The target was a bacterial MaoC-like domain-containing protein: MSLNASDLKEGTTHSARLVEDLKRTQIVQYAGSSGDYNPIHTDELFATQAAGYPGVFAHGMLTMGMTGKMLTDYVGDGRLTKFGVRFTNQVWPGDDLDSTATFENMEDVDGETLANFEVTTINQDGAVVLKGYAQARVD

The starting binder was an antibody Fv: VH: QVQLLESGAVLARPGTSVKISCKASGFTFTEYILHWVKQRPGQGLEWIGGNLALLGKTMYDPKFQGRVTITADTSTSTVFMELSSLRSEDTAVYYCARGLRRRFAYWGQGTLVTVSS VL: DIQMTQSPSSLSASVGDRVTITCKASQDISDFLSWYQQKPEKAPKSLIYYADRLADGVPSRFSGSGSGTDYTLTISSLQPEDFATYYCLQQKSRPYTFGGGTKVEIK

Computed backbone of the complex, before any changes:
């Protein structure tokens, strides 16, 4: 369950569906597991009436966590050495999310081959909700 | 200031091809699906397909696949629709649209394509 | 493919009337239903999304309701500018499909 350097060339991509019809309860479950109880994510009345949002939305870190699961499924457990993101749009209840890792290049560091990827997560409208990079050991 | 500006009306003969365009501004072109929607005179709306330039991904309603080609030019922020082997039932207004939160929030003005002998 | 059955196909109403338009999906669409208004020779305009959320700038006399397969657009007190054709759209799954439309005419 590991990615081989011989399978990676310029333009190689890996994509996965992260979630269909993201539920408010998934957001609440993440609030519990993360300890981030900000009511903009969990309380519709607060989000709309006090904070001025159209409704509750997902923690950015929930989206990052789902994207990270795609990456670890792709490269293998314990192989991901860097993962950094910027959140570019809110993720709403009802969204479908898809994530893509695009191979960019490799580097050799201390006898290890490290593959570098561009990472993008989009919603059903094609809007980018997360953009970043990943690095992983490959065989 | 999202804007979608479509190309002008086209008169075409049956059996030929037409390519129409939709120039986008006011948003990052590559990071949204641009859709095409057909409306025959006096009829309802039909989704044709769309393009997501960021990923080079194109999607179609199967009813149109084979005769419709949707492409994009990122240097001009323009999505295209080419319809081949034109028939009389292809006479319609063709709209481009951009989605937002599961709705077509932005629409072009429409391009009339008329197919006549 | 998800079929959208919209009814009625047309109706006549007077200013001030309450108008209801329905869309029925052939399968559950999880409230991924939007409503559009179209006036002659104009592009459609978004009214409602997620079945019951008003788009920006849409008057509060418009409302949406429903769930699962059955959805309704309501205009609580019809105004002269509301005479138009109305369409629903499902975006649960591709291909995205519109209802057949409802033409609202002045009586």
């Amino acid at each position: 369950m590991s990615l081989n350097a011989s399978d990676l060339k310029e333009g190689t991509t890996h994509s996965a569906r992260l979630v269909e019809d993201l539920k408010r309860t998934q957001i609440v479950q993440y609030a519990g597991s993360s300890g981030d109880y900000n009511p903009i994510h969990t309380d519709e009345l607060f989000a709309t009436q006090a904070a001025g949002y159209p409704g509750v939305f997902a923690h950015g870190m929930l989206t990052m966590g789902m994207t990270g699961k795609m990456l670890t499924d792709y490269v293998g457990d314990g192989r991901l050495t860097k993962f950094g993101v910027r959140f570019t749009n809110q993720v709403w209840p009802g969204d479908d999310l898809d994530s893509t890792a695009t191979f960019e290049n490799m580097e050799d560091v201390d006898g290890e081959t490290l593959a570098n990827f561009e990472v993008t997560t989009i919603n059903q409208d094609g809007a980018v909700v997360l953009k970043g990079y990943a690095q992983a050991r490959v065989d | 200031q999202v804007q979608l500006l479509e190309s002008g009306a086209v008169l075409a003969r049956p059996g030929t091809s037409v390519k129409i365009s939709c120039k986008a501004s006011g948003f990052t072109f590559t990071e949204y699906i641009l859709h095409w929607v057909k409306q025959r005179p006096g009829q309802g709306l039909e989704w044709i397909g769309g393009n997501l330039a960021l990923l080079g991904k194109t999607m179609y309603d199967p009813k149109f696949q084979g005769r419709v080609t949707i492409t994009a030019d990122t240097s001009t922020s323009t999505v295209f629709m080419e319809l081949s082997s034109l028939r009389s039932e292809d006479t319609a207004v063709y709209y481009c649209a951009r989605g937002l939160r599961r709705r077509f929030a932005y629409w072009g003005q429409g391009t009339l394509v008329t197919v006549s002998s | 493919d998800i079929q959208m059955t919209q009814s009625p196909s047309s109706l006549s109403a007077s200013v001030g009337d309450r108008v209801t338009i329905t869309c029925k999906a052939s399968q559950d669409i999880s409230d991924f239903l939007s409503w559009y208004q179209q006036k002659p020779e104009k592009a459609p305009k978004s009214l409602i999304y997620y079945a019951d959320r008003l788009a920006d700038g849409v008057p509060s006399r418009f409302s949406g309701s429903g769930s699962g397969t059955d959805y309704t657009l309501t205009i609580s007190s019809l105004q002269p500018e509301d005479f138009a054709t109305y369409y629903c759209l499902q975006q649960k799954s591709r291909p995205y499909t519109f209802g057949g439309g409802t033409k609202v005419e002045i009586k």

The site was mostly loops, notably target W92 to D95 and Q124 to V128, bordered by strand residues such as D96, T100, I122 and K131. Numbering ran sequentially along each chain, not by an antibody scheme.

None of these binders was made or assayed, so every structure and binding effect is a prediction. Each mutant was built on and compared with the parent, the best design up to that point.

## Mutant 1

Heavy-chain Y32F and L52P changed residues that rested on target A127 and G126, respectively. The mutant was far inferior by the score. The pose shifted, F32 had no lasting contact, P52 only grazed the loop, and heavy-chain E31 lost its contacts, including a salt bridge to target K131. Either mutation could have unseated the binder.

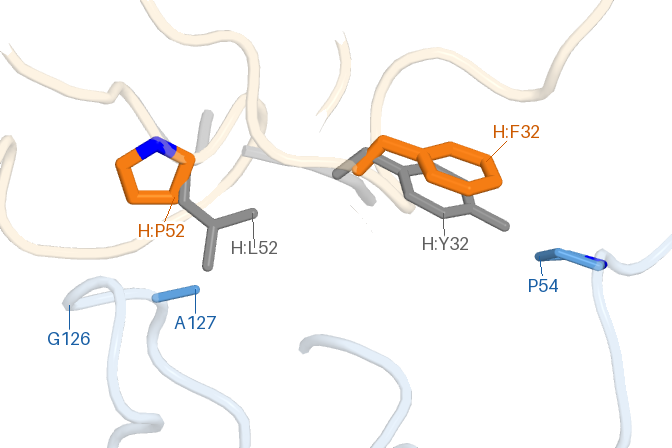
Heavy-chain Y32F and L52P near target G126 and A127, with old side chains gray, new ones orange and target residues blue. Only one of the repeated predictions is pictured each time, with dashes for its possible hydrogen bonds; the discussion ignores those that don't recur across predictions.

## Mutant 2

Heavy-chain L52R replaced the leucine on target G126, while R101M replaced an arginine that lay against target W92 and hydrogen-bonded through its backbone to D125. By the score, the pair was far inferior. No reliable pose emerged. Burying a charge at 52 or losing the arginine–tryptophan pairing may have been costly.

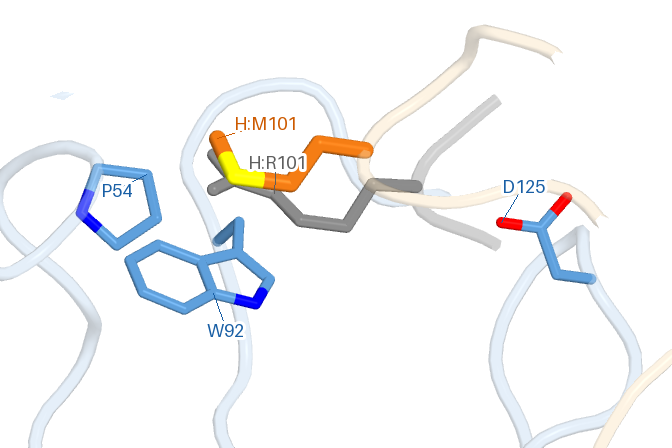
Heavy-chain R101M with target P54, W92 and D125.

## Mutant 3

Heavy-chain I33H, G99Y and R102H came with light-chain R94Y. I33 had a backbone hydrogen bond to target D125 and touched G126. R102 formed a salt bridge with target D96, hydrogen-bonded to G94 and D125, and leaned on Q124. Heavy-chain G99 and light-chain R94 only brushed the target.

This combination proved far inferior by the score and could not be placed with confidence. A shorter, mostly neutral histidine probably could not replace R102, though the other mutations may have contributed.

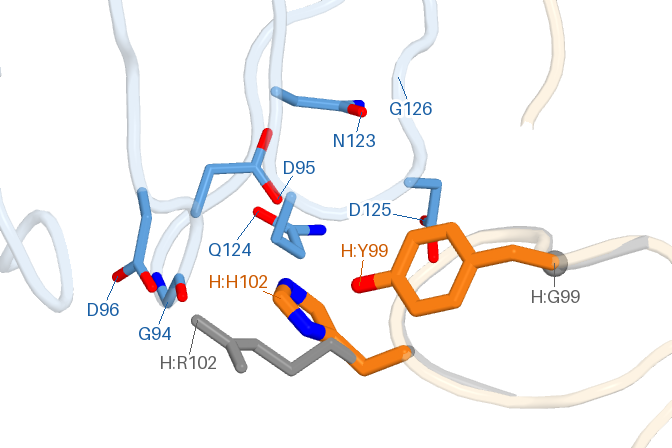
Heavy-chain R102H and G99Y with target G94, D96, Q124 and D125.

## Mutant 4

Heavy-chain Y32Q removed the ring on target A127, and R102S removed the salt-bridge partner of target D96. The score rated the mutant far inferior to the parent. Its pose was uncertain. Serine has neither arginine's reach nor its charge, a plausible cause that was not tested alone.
━━━━━━━━━━━━━━━━━━━━━━━━━━━━━━
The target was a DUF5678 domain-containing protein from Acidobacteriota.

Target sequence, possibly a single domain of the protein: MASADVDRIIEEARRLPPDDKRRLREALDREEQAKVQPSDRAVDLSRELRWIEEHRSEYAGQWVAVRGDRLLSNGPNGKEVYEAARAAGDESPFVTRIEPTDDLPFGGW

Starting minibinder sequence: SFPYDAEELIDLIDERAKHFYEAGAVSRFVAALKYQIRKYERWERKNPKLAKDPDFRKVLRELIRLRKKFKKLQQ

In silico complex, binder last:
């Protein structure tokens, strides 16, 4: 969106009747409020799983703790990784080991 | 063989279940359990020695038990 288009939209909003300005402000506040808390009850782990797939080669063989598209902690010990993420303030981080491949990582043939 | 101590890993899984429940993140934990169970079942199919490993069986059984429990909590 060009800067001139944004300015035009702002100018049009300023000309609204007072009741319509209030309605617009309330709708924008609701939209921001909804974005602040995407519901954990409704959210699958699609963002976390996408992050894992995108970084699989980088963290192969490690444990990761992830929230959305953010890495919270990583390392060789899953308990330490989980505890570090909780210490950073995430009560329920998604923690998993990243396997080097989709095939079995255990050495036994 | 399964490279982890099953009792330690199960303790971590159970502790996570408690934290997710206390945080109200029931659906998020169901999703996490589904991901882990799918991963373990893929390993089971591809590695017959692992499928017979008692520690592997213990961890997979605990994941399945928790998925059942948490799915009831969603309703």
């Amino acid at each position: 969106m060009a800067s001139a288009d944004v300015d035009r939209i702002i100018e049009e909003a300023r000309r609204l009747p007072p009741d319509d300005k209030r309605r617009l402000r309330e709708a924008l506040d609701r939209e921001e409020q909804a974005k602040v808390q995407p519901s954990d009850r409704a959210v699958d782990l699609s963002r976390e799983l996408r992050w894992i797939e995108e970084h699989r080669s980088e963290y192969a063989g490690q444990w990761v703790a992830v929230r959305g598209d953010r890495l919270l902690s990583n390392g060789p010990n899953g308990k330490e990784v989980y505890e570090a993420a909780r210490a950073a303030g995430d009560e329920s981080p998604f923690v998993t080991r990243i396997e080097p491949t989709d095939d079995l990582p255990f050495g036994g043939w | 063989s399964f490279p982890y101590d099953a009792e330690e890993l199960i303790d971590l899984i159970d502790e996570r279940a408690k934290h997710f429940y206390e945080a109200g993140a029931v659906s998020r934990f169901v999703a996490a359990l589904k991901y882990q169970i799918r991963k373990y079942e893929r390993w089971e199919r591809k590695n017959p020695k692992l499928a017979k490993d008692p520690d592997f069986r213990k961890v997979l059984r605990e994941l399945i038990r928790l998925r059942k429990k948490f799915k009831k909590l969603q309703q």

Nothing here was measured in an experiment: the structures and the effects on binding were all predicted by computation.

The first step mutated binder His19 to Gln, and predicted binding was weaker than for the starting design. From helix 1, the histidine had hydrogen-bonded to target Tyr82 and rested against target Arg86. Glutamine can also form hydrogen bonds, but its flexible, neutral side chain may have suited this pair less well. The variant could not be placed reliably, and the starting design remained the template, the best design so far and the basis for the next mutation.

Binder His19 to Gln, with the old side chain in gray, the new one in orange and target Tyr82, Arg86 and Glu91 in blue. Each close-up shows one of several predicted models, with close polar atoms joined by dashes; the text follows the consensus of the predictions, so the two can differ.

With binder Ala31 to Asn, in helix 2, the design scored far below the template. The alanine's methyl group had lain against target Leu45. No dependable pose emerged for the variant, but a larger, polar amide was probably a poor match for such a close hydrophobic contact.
━━━━━━━━━━━━━━━━━━━━━━━━━━━━━━
** WHAT THE EXERCISE ASKS **
Copy every line from the records above that contains the string "complex".

** TASK RESULT **
Computed backbone of the complex, before any changes:
In silico complex, binder last:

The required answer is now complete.